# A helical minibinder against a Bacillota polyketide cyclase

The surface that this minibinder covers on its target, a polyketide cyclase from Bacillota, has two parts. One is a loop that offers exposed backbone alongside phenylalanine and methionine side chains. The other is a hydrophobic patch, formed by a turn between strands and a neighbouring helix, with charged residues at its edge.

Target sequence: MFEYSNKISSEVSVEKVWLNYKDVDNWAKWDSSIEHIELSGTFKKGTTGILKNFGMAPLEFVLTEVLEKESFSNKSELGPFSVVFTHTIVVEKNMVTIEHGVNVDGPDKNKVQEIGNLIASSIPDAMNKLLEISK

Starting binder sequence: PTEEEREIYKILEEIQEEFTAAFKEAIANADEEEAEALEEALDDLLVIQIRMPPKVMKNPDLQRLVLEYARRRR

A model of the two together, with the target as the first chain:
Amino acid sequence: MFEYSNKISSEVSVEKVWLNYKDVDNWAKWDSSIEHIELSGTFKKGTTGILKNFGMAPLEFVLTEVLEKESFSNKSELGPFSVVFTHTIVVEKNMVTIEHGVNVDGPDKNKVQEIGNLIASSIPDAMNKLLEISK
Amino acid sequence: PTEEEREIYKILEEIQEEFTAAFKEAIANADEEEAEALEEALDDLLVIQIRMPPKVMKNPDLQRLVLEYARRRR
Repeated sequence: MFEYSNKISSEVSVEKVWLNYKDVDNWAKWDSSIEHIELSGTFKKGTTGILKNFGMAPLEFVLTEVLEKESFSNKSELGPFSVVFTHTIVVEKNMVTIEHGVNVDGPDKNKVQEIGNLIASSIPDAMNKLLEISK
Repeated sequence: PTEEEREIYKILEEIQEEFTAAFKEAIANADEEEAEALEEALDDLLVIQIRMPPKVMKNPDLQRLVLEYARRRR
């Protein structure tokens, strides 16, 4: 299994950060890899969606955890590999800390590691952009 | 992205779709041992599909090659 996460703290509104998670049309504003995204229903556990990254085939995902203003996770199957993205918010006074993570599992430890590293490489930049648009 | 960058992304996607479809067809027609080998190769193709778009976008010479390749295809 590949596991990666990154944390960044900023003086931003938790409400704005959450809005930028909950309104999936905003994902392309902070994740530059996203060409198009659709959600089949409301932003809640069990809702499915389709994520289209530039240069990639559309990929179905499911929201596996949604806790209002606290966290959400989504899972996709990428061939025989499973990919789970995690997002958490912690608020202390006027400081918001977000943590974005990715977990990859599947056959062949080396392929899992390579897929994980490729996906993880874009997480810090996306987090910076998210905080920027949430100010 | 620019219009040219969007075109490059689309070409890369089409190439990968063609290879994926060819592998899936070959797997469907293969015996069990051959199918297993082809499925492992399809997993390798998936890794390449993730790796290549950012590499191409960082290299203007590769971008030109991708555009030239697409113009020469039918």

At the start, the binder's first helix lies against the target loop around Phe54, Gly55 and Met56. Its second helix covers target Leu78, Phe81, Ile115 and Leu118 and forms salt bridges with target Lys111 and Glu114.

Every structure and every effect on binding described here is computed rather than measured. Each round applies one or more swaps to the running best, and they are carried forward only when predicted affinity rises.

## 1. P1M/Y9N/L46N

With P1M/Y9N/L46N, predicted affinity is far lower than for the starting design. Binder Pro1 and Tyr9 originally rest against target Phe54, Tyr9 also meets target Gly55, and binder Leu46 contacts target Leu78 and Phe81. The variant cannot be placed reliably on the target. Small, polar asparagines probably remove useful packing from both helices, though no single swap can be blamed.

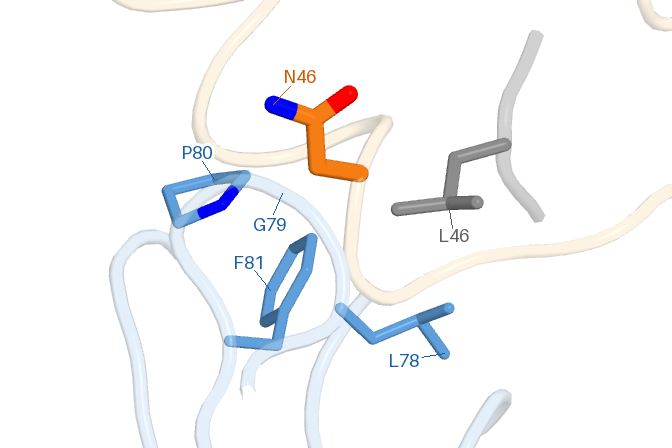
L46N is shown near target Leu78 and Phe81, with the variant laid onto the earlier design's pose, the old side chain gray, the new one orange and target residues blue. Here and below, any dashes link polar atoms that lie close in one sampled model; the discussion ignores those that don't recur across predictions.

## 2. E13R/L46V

Task requirements: When a line of the records includes "loop", that line belongs in the answer.

Response below:
The surface that this minibinder covers on its target, a polyketide cyclase from Bacillota, has two parts. One is a loop that offers exposed backbone alongside phenylalanine and methionine side chains. The other is a hydrophobic patch, formed by a turn between strands and a neighbouring helix, with charged residues at its edge.
At the start, the binder's first helix lies against the target loop around Phe54, Gly55 and Met56. Its second helix covers target Leu78, Phe81, Ile115 and Leu118 and forms salt bridges with target Lys111 and Glu114.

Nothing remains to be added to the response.